Posteriormente se incorporaron nuevas áreas a este proceso de expansión de la participación extranjera en el negocio petrolero venezolano: los programas para el cambio de patrón de refinación y los “megaproyectos” de la Faja del Orinoco fueron los siguientes escenarios en los cuales se continuaron los retrocesos de la soberanía estatal. A ellos siguieron la internacionalización y la Orimulsión, destacados componente de una estrategia enfrentada a la política oficial, y generalmente aceptada, de control de la producción como garantía para la defensa de los precios. Esa estrategia gerencial incorpora, en consecuencia, un decidido sesgo anti-OPEP.

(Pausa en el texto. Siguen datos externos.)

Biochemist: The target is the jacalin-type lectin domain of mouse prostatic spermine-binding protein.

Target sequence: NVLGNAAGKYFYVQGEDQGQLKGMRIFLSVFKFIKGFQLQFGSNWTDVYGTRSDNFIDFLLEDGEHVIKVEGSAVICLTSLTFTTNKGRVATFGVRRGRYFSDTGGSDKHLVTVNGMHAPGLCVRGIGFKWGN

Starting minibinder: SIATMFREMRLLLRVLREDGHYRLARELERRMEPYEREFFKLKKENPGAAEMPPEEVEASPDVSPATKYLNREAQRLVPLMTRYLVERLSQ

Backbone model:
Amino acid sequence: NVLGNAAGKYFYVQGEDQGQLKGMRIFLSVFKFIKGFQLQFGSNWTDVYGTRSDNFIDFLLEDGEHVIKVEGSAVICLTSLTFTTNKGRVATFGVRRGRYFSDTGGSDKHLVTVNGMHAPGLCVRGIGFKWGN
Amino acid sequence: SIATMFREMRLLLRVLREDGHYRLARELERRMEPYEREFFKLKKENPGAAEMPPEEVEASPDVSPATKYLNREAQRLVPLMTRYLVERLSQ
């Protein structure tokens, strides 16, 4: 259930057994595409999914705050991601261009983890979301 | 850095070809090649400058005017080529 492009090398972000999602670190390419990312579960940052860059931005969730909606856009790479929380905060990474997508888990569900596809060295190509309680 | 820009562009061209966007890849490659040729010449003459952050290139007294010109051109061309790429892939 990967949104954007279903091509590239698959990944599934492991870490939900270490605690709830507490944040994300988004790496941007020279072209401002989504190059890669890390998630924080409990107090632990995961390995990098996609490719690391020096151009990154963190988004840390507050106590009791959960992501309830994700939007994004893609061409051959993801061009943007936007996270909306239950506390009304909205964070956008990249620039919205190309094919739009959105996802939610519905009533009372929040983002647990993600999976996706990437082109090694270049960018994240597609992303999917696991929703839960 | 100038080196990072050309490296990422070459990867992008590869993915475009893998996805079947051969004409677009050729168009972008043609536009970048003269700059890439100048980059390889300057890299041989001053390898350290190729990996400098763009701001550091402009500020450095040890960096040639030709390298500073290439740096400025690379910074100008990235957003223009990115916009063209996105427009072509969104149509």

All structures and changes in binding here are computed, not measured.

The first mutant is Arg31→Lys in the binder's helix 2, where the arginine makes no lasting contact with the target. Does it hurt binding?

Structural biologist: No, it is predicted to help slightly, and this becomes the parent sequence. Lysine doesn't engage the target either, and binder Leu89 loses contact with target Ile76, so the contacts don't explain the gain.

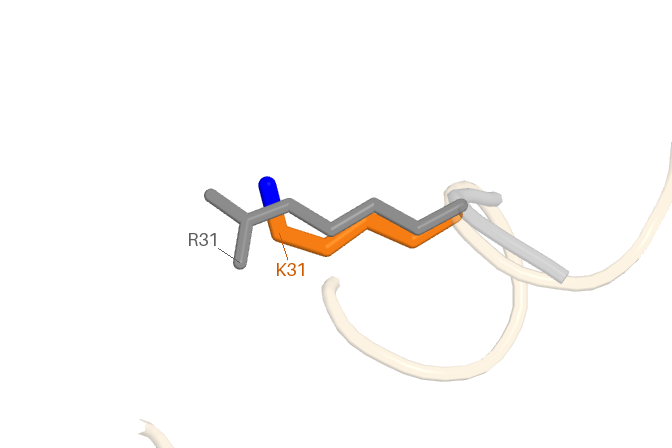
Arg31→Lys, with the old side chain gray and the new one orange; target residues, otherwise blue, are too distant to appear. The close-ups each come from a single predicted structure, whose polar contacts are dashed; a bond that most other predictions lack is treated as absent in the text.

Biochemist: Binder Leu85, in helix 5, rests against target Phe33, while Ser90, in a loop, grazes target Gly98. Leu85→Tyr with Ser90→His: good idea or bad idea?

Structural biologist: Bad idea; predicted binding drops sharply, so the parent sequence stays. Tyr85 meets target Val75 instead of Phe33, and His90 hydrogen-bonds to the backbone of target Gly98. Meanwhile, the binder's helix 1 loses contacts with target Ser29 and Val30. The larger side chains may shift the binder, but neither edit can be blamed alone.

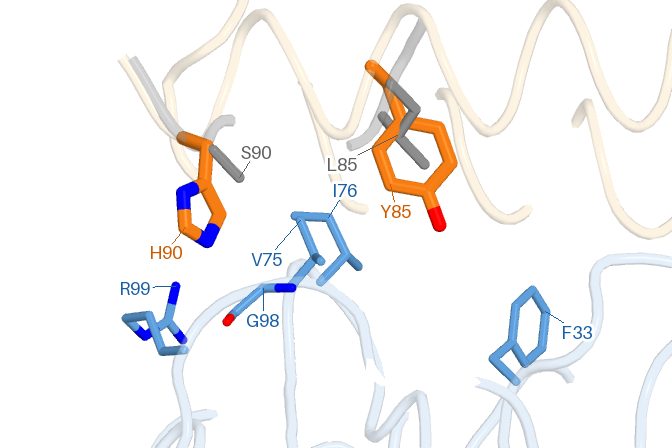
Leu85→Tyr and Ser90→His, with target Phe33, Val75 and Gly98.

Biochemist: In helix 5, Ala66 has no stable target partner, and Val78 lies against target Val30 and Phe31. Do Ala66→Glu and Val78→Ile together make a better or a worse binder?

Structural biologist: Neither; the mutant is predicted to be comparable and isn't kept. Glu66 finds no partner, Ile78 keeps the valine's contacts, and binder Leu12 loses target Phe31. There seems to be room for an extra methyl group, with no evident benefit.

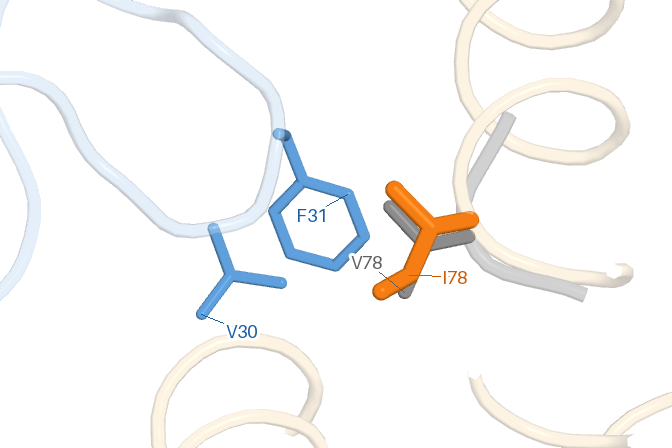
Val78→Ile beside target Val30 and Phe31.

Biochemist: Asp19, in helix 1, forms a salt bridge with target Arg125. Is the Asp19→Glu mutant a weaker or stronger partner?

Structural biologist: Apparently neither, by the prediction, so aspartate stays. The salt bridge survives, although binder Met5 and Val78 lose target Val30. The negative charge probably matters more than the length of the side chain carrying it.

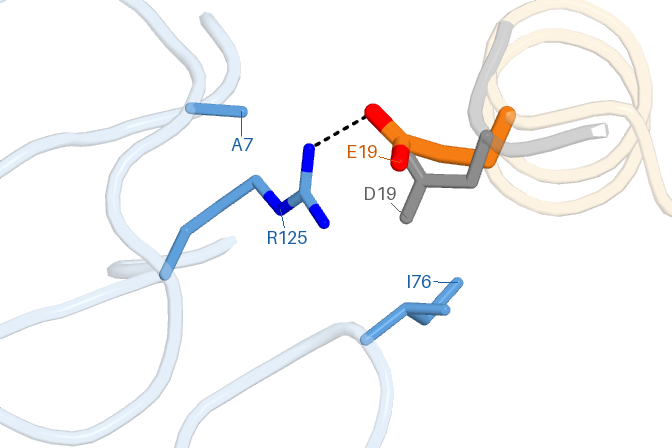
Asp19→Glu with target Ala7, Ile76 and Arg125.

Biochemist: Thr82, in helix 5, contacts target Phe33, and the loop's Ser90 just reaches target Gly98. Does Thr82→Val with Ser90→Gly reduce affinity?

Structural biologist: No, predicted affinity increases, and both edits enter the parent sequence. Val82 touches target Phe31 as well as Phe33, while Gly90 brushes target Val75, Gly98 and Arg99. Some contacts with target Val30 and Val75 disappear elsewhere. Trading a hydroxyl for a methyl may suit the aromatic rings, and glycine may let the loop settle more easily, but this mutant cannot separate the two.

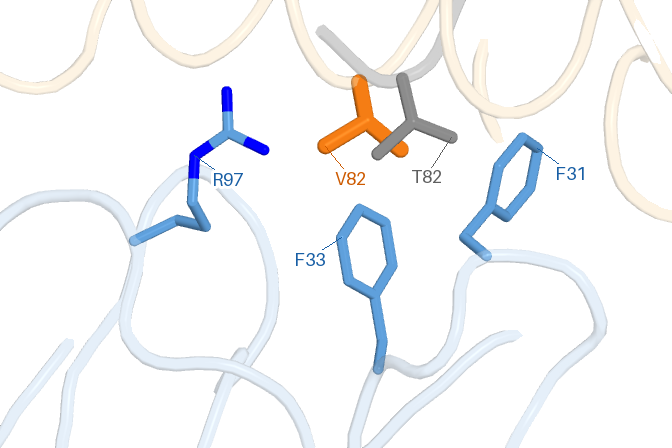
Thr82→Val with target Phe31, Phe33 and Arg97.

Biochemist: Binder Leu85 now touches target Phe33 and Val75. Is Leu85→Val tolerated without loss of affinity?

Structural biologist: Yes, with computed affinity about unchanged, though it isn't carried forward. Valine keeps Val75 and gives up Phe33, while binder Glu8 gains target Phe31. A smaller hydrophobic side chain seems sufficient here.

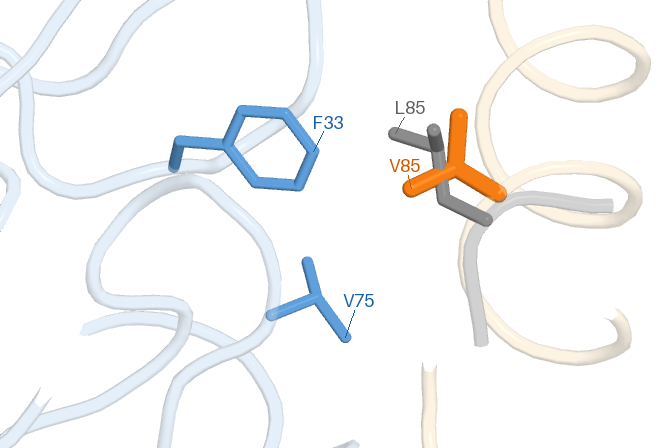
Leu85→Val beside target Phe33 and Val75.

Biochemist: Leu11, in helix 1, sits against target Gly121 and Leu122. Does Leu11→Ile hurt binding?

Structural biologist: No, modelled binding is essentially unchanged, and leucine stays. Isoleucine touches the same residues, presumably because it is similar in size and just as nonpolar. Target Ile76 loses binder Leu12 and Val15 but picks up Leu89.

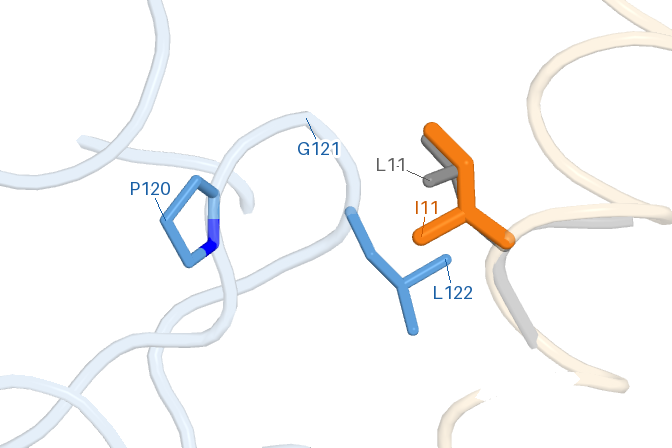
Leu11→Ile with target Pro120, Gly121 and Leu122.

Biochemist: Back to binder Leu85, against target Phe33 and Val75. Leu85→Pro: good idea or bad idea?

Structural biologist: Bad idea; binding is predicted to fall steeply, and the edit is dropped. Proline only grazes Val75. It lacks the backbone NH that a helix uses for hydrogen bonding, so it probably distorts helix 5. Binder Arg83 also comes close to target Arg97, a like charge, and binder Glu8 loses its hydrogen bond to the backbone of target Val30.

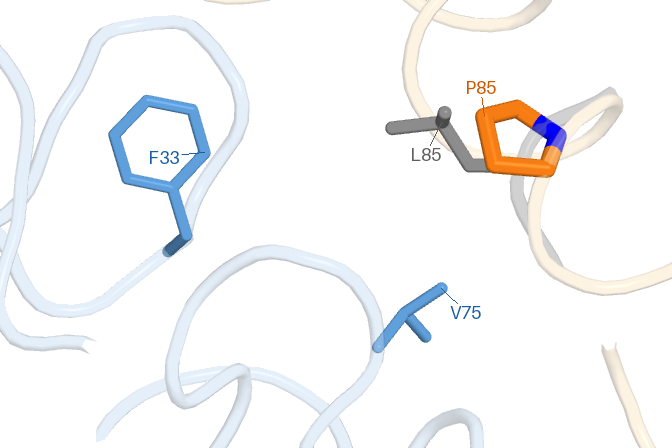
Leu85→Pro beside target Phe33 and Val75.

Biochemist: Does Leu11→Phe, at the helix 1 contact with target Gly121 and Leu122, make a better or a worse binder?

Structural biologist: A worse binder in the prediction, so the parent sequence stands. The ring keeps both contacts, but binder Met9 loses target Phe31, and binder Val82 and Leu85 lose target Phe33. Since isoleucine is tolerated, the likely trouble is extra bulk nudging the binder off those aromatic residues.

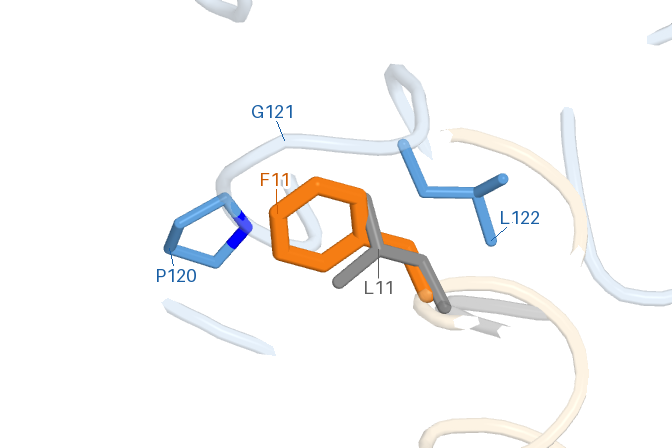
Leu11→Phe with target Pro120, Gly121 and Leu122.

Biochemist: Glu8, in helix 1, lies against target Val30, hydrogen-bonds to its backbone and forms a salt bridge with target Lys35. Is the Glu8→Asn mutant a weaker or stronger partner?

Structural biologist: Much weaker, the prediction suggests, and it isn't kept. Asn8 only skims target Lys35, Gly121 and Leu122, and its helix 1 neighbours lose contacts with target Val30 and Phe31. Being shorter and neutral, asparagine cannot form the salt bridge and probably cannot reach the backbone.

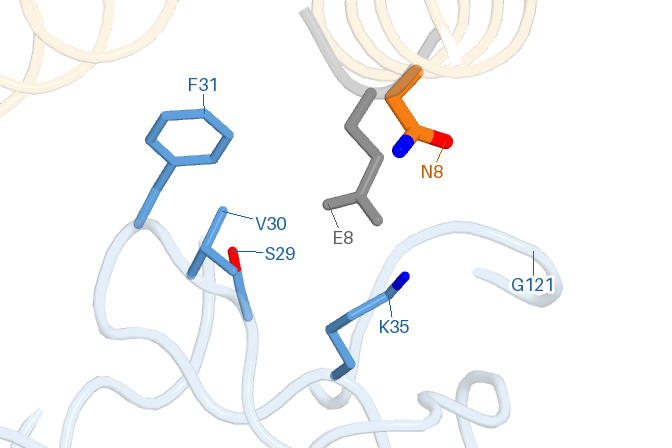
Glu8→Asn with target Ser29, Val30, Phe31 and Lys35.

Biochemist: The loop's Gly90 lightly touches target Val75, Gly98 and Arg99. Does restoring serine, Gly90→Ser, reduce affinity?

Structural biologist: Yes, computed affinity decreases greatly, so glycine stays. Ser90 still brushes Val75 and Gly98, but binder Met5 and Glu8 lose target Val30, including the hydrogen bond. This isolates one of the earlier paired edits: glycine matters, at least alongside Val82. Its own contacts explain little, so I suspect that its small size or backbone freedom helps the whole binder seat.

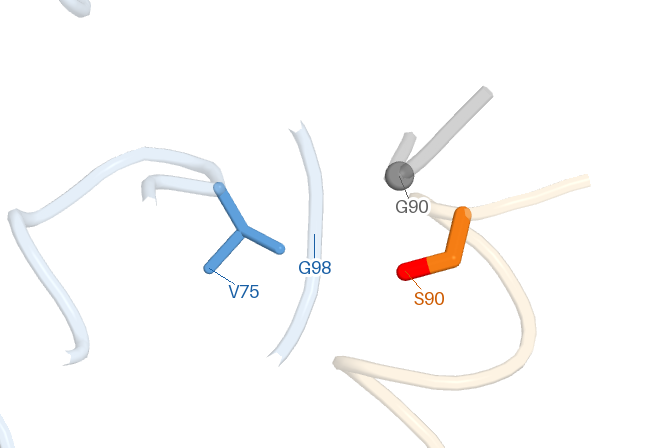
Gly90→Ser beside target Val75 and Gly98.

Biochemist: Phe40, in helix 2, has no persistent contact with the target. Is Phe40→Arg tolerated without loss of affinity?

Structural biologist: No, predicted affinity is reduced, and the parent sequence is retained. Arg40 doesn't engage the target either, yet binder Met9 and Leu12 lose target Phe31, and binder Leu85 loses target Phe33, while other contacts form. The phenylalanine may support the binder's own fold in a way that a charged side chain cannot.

El Proyecto Cristóbal Colón, “diferido por 5 años” primero y definitivamente abandonado por inviable luego, fue sin embargo, el emprendimiento más exitoso de la gerencia petrolera desde el punto de vista de su rumbo hacia la desnacionalización total de la industria. Escudados en la importancia estratégica de ese proyecto lograron imponer en el Congreso Nacional la eliminación de la figura de los Valores Fiscales de Exportación, la cual garantizaba adecuados niveles de participación fiscal. Igualmente, y de manera subrepticia, forzaron un dictamen de la Corte Suprema de Justicia mediante el cual fueron derogados los Artículos 1°, 2° y 5° de la Ley que Reserva al Estado la Industria del Gas Natural y modificado el Artículo 3° de la Ley de Hidrocarburos.
En sí mismo, el Proyecto Cristóbal Colón incorporaba mermas del ISLR en 33 puntos porcentuales y una expresa renuncia a la soberanía impositiva, al disponer el compromiso de Lagoven de compensar a sus socios extranjeros en la eventualidad de incrementos tributarios dispuestos por las autoridades nacionales.
Con este ensayo general quedó servida la mesa para los nuevos hitos en el camino desnacionalizador: las “asociaciones estratégicas” para la operación de campos inactivos y los “convenios de asociación bajo el esquema de ganancias compartidas” vendidos bajo el slogan de la “apertura”.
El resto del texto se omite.